Demi meringankan beban kedua orangtuanya, Surya memutuskan bekerja di salah satu toko di Bangkinang Kota. Dengan gaji sebesar Rp. 800.000 per-bulan, Surya mengaku tetap sulit membayar uang kuliahnya yang berjumlah Rp. 2,5 juta per-semester. “800 ribu per-bulan, cuma cukup untuk bertahan hidup aja, Bang. Paling ndak, uang untuk hidup sehari-hari sudah ndak minta ke orang tua lagi. Kalau untuk SPP, mustahil, Bang,”ujarnya.
Surya telah berusaha sebisa mungkin mencari beasiswa untuk meringankan beban beratnya membayar uang SPP kuliah, tapi nasib berkata lain, dia hanyalah segelintir orang yang dikalahkan sistem. Salah satu beasiswa yang pernah diusahakan oleh Surya adalah beasiswa KIP (Kartu Indonesia Pintar) yang disediakan oleh Kementrian Pendidikan yang dipimpin Nadiem Makarim.

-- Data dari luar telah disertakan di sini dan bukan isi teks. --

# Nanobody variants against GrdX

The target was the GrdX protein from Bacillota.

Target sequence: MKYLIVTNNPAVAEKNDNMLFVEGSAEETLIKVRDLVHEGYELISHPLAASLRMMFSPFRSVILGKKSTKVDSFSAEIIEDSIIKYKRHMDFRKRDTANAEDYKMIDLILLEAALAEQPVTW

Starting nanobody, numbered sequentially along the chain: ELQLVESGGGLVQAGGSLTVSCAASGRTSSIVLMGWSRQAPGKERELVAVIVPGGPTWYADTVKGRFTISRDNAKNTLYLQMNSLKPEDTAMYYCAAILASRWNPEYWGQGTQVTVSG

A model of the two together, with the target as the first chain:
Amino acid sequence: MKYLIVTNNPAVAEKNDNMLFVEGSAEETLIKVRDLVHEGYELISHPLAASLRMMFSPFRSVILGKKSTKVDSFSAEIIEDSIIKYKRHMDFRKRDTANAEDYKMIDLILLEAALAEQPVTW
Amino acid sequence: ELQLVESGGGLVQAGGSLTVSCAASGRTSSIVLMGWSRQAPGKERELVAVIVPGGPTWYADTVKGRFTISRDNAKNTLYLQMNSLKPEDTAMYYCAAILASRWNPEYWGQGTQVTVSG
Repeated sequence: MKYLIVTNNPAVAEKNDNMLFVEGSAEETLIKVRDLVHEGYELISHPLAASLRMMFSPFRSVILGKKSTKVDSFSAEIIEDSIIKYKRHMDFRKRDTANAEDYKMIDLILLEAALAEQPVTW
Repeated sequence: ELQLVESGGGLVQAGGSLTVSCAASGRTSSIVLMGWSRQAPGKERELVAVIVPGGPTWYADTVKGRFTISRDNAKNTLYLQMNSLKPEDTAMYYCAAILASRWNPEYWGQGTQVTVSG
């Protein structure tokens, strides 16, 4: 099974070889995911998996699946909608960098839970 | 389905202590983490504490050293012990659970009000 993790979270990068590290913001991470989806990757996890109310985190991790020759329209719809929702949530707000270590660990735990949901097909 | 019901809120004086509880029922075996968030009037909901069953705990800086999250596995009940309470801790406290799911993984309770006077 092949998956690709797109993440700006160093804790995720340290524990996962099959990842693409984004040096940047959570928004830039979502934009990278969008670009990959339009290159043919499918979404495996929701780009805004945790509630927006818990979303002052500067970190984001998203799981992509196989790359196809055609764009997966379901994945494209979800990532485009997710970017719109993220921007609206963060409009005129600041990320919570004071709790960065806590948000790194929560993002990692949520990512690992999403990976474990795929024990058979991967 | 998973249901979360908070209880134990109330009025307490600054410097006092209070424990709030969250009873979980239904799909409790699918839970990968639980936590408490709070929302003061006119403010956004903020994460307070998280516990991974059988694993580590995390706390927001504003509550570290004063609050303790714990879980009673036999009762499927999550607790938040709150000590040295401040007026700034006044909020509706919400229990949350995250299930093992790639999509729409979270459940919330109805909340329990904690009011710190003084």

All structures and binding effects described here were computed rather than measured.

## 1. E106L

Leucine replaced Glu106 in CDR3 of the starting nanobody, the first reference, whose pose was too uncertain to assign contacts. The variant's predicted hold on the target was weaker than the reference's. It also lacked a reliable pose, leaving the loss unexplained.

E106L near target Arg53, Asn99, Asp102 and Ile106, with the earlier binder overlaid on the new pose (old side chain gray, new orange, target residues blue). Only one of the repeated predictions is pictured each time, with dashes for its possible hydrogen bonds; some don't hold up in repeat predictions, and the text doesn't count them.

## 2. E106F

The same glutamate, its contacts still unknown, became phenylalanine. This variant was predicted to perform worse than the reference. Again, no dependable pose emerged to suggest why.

Kata Surya, “Kalau beasiswa KIP saya diterima, Bang, itu sudah sangat cukup untuk biaya SPP dan kehidupan sehari-hari. Karena KIP itu selain dikasih uang buat bayar SPP, juga dikasih uang saku buat sehari-hari.”
Ketika ditanya apa alasannya tidak lulus KIP? Surya mengatakan, “Karena lulus atau tidaknya KIP itu tergantung pihak kampus, Bang.” Menurutnya, kampus adalah pihak yang diberi wewenang oleh Kementrian Pendidikan untuk menentukan siapa saja yang berhak mendapat KIP dan yang tidak.

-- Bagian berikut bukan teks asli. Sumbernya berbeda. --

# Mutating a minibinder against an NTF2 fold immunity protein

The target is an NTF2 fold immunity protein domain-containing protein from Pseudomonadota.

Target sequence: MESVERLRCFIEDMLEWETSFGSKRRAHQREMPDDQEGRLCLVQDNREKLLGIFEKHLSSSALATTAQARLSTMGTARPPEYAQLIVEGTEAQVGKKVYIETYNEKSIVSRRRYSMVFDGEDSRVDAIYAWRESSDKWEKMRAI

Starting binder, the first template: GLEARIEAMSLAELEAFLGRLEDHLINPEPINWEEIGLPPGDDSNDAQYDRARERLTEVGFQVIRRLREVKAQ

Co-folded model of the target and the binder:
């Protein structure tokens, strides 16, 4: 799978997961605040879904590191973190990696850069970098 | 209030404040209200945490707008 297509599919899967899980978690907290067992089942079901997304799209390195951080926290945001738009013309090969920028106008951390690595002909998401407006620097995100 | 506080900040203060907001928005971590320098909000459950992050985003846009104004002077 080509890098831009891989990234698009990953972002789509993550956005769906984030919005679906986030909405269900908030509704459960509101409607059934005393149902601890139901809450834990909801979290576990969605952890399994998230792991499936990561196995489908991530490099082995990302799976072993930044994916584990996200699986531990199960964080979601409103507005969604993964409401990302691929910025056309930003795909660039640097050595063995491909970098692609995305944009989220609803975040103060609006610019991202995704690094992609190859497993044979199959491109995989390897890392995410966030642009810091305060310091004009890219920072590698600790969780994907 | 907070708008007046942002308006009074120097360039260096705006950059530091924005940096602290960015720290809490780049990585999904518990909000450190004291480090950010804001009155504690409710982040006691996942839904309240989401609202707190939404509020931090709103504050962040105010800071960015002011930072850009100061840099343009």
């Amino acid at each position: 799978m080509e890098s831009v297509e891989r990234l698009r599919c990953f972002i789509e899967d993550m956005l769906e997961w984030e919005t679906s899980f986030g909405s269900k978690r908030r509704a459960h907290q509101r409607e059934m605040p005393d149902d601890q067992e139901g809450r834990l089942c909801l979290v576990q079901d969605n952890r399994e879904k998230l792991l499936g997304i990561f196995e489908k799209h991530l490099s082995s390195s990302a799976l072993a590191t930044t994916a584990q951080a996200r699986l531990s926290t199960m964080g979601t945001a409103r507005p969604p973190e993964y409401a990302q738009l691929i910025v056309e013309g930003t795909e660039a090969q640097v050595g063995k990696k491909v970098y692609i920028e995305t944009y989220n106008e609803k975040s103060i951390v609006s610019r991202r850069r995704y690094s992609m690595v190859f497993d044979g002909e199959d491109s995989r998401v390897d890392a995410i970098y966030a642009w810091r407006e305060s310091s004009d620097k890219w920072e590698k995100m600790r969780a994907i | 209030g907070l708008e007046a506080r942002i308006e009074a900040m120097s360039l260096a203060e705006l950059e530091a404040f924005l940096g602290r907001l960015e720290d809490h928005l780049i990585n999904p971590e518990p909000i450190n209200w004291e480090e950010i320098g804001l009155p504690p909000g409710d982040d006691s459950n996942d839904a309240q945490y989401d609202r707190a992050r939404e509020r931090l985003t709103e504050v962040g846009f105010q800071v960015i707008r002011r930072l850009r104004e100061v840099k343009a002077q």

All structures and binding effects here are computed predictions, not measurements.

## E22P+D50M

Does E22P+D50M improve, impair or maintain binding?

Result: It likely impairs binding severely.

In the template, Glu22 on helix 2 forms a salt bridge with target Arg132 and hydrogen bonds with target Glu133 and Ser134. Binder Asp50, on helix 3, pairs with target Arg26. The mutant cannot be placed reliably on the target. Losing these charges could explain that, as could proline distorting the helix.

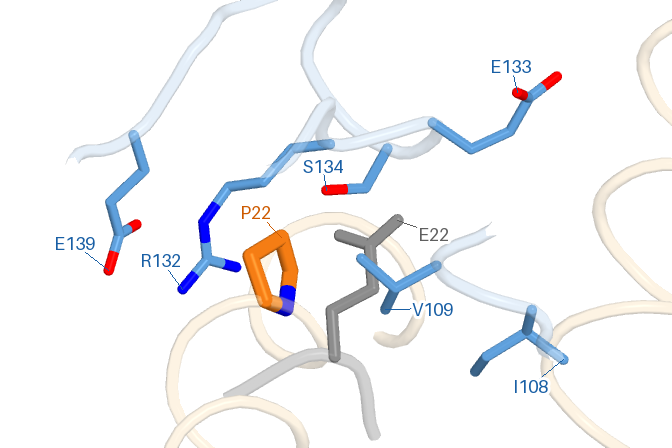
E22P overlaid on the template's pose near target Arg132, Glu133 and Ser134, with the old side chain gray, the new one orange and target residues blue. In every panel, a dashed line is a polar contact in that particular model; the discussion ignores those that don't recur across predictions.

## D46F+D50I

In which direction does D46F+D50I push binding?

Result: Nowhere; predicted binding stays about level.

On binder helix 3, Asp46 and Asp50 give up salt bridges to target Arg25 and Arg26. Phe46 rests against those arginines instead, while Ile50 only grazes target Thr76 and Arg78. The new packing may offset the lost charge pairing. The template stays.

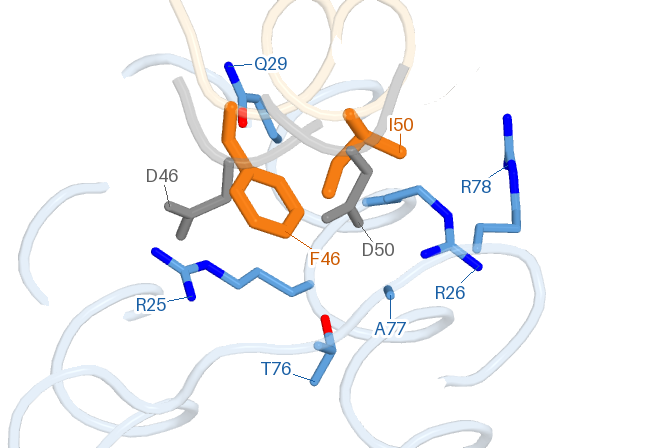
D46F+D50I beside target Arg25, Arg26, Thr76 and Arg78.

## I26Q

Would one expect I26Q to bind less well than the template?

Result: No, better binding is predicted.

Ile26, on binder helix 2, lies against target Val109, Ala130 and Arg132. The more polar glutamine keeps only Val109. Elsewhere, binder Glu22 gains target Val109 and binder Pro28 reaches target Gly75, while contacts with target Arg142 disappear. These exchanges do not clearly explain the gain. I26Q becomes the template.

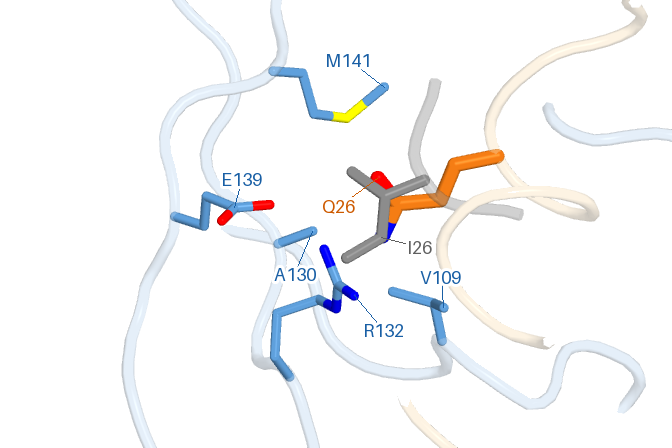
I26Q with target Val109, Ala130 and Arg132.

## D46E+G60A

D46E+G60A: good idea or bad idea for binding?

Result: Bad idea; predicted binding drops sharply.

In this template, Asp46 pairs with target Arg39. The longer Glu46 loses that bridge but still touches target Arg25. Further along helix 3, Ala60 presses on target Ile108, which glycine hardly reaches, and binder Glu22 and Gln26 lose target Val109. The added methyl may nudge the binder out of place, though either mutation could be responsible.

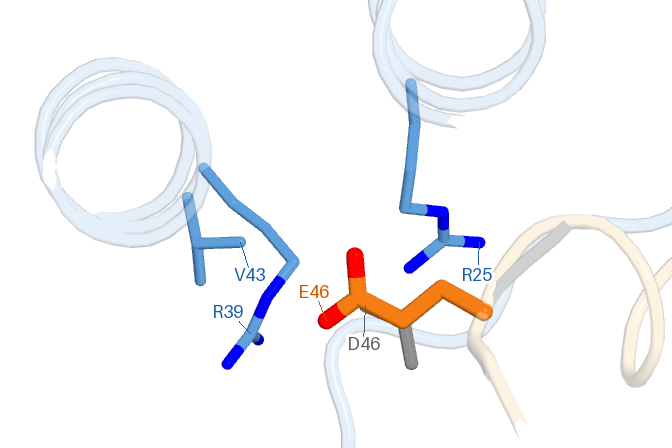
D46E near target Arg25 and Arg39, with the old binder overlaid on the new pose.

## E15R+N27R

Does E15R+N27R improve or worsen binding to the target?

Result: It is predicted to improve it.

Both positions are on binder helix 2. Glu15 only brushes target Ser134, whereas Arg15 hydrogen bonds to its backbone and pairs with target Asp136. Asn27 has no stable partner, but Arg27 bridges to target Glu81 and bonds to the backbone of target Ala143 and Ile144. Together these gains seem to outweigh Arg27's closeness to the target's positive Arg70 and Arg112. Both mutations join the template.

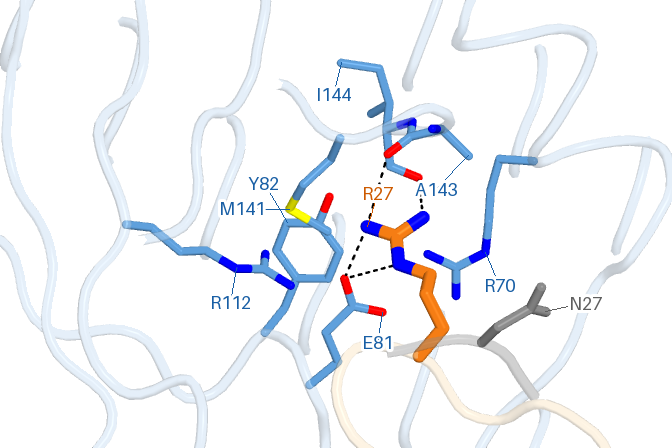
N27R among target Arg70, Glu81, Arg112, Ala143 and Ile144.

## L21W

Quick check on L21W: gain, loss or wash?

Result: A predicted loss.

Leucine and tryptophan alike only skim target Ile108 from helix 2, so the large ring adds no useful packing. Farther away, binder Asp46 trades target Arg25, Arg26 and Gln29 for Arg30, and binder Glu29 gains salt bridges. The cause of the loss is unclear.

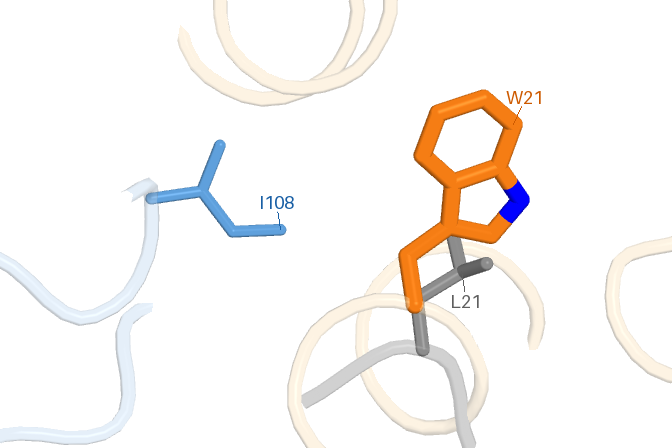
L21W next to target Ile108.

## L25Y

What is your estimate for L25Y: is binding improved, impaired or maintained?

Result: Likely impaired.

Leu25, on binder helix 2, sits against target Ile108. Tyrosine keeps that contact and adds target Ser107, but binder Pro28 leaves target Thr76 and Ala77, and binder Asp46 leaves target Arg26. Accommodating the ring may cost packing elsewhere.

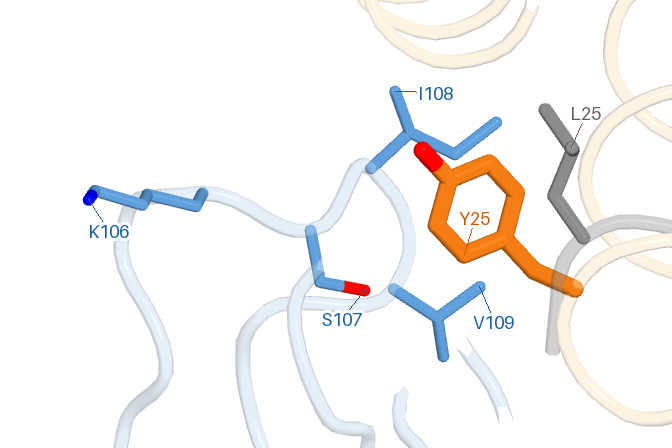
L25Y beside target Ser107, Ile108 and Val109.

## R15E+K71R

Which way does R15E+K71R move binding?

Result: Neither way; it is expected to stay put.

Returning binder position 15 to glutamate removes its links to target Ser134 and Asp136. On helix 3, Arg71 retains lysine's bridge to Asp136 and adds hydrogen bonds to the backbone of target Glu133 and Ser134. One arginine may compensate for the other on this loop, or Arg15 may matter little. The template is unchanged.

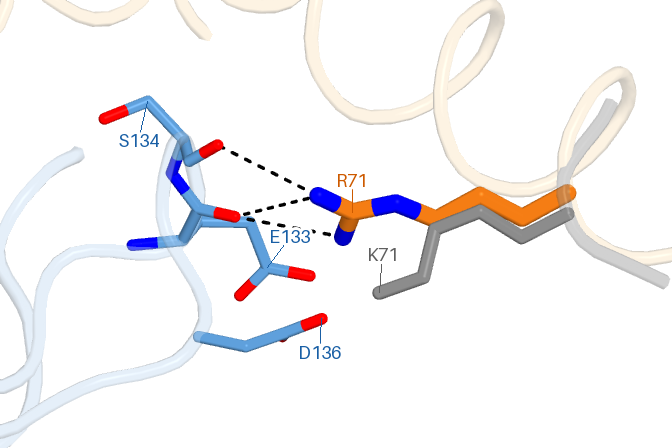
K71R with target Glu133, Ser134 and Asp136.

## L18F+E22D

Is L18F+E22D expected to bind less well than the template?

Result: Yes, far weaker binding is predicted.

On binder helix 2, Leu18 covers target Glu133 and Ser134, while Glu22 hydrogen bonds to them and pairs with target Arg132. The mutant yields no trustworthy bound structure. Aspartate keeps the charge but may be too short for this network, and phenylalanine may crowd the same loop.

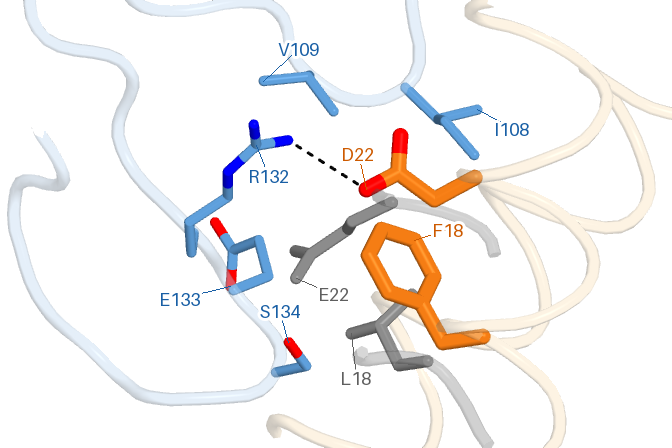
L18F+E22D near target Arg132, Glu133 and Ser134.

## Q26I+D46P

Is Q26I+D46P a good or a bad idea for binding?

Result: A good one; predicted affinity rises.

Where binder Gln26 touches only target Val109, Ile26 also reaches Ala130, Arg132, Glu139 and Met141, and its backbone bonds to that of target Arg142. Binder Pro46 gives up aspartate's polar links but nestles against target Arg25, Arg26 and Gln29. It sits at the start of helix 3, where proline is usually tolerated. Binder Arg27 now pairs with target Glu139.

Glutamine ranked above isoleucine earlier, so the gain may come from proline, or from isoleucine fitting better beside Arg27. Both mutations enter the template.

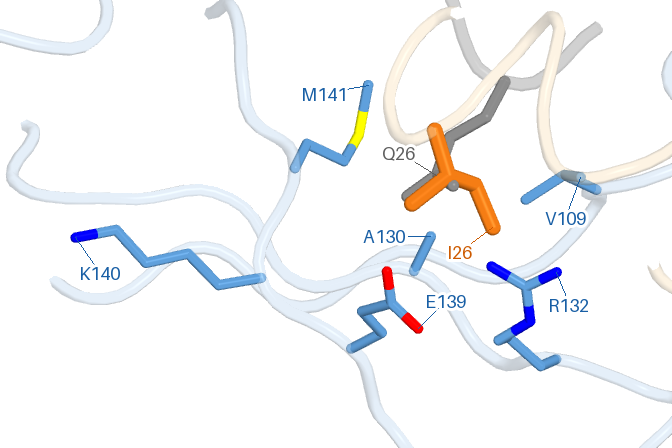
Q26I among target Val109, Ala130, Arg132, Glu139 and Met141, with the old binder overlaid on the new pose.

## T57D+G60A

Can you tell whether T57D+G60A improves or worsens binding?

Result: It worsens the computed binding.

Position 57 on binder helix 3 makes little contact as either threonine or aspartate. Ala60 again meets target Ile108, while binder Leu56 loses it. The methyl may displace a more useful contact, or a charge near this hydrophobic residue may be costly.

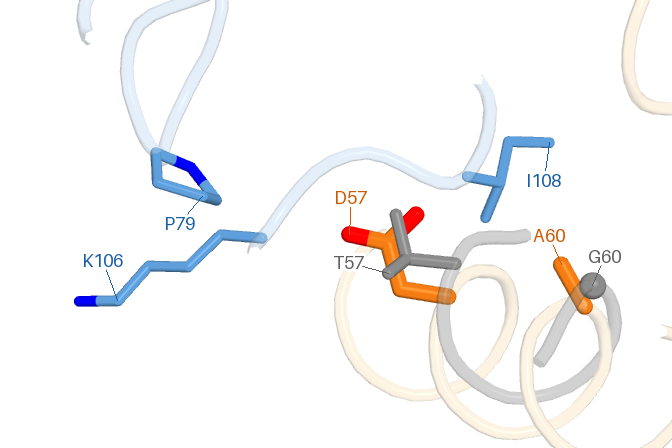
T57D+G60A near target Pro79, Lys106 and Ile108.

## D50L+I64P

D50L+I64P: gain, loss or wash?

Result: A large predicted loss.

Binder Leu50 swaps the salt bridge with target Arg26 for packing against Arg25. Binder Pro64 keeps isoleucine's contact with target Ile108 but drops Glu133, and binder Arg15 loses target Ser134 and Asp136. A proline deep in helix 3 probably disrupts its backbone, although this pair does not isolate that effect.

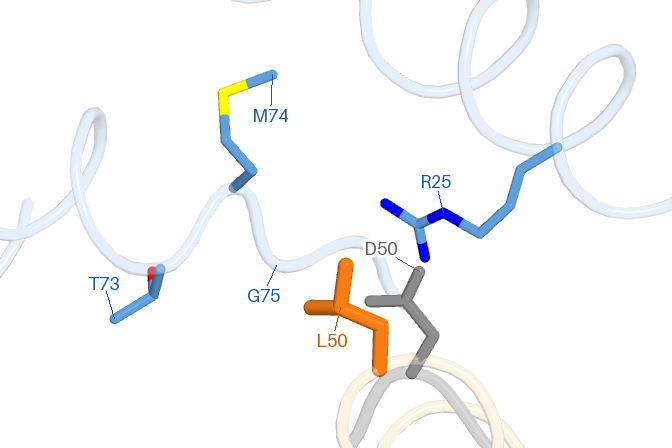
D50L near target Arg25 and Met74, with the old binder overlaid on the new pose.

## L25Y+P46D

“Kampus diberi kuota oleh Kemendikbud. Misal, kampus A sekian kuota penerima KIP, kampus B sekian, dan nanti kuota-kuota itu dibagi lagi per-jurusan. Misal, ke jurusan A berapa kuota, dan jurusan B berapa kuota pula. Berapa-berapa kuota per-prodinya ditentukan kebijakan kampus,” tuturnya kemudian.
Menurut Surya, dia sudah memenuhi semua persyaratan administrasi sebagai penerima KIP. Dia juga mengatakan, “Bahkan saya juga menyerahkan sertifikat kejuaraan nasional sebagai tanda saya juga berprestasi di bidang olahraga.”
Sementara itu, saat ditanya tentang apakah dia menerima keputusan itu, Surya justru menjawab, “Tidak!” katanya dengan tegas. Alasan Surya masih belum menerima adalah karena ia melihat bahwa ada orang-orang yang hidupnya terlihat hedon justru mendapat beasiswa KIP. Dan sebaliknya, orang-orang yang seharusnya layak menerima beasiswa KIP, justru tidak dapat.
Lebih mirisnya lagi, Surya mengatakan, “Sebagian dari orang-orang yang saya kenal yang tidak menerima KIP, mereka terpaksa berhenti kuliah karena tidak sanggup membayar biaya kuliah.”
Ketika ditanya tentang statusnya di kampus, apakah ikut berhenti kuliah seperti teman-temannya yang lain? Dengan raut wajah murung dan nada suara rendah, Surya berkata, “Sekarang saya masih cuti, Bang. Ndak kuat bayar biaya kuliah. Tapi, insya Allah, kata orang tua saya, kalau semester ini ada biaya, saya bisa kuliah lagi. Itupun kalau ada, Bang. Kalau tidak ada, ya, saya tetap lanjut cuti lagi.”